▶ RECORDS FOR THE EXERCISE:
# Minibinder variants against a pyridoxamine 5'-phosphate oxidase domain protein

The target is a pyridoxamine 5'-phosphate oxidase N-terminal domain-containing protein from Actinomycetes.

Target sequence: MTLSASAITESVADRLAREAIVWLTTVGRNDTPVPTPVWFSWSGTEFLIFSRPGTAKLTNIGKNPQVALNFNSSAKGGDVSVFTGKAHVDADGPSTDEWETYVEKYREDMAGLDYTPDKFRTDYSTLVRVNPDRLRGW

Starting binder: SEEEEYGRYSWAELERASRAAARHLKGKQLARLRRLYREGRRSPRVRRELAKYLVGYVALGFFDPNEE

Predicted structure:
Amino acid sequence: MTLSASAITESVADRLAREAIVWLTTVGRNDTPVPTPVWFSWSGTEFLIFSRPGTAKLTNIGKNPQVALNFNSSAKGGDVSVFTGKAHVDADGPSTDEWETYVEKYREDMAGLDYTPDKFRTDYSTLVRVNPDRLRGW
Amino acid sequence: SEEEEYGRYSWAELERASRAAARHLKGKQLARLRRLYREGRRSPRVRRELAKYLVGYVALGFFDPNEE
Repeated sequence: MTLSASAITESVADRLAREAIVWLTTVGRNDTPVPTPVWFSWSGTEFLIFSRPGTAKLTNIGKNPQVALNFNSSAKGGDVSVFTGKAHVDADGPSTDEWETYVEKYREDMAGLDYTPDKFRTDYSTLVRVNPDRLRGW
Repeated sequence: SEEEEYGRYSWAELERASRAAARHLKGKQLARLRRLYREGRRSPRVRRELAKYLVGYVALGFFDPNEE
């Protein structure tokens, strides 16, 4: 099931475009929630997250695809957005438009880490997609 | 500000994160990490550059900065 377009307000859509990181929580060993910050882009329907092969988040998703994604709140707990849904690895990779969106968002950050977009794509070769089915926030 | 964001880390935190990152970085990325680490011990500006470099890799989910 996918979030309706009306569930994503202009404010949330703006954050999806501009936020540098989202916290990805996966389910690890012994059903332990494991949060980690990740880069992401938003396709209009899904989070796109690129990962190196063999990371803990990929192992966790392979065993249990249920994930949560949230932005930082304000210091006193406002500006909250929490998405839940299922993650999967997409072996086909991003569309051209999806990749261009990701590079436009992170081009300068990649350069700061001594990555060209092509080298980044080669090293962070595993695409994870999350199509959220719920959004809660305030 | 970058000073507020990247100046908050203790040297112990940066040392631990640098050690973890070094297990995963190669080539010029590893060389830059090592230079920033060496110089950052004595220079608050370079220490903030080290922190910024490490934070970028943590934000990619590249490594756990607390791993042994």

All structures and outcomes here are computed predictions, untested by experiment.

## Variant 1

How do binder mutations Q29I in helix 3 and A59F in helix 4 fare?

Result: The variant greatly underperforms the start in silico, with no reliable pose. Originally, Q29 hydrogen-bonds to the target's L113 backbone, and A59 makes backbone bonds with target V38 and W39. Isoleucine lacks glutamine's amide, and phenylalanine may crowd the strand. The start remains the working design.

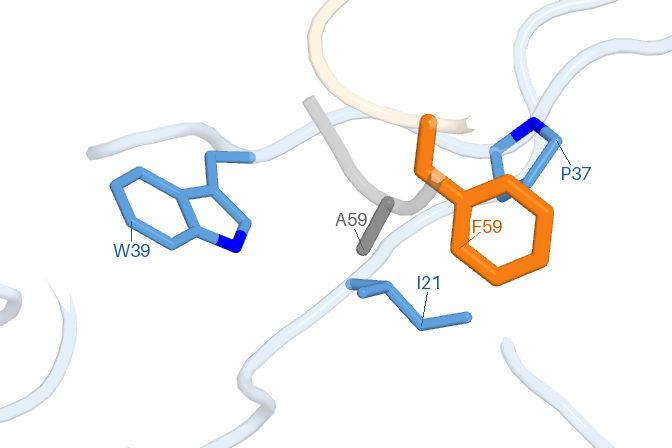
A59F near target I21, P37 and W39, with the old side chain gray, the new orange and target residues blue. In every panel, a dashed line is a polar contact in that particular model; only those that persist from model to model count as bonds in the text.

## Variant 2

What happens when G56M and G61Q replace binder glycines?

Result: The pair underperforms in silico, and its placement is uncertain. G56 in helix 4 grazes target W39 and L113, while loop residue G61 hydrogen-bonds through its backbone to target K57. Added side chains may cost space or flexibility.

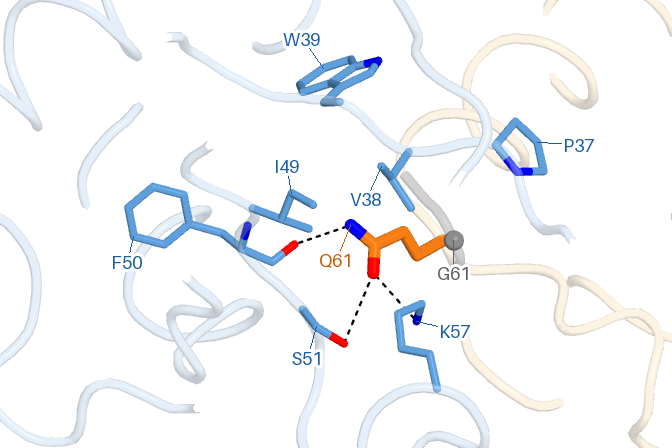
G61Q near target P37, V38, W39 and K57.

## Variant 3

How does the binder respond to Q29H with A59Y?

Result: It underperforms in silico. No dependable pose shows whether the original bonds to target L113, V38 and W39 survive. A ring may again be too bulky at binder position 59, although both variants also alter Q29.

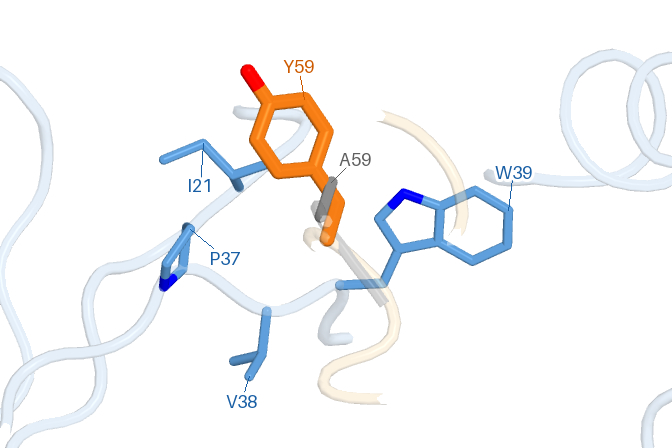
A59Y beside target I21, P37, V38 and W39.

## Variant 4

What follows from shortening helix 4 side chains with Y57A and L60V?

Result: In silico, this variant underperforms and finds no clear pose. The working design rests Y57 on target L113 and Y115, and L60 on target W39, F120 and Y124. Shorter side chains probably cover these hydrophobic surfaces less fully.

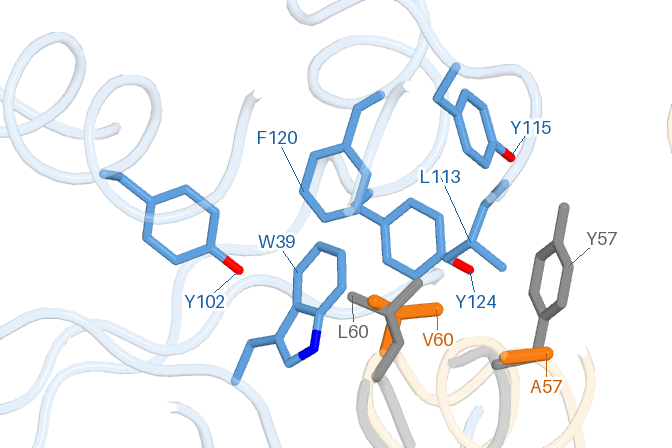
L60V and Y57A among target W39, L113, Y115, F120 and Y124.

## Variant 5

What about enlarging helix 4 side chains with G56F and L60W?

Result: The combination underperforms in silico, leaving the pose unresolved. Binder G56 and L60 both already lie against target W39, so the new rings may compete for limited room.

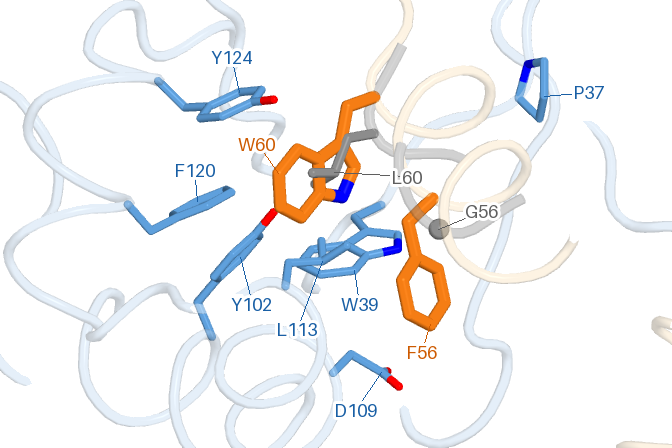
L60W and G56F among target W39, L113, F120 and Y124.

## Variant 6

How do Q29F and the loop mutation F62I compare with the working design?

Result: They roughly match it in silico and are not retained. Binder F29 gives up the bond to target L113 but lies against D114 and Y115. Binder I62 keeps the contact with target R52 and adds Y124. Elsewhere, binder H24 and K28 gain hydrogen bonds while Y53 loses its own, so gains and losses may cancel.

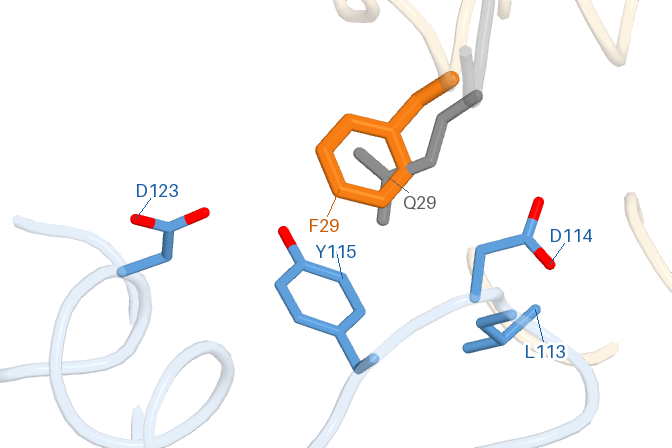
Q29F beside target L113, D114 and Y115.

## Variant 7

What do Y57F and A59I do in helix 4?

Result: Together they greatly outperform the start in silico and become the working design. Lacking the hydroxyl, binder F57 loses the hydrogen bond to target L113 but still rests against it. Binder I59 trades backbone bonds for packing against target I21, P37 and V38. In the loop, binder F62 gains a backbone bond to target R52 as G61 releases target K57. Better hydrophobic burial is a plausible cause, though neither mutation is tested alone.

▶ WORK INSTRUCTION:
Write out exactly the lines above between the one with "## Variant 1" and the one with "How does the", inclusive, with pictures left out.

▶ WRITTEN SOLUTION:
## Variant 1

How do binder mutations Q29I in helix 3 and A59F in helix 4 fare?

Result: The variant greatly underperforms the start in silico, with no reliable pose. Originally, Q29 hydrogen-bonds to the target's L113 backbone, and A59 makes backbone bonds with target V38 and W39. Isoleucine lacks glutamine's amide, and phenylalanine may crowd the strand. The start remains the working design.

A59F near target I21, P37 and W39, with the old side chain gray, the new orange and target residues blue. In every panel, a dashed line is a polar contact in that particular model; only those that persist from model to model count as bonds in the text.

## Variant 2

What happens when G56M and G61Q replace binder glycines?

Result: The pair underperforms in silico, and its placement is uncertain. G56 in helix 4 grazes target W39 and L113, while loop residue G61 hydrogen-bonds through its backbone to target K57. Added side chains may cost space or flexibility.

G61Q near target P37, V38, W39 and K57.

## Variant 3

How does the binder respond to Q29H with A59Y?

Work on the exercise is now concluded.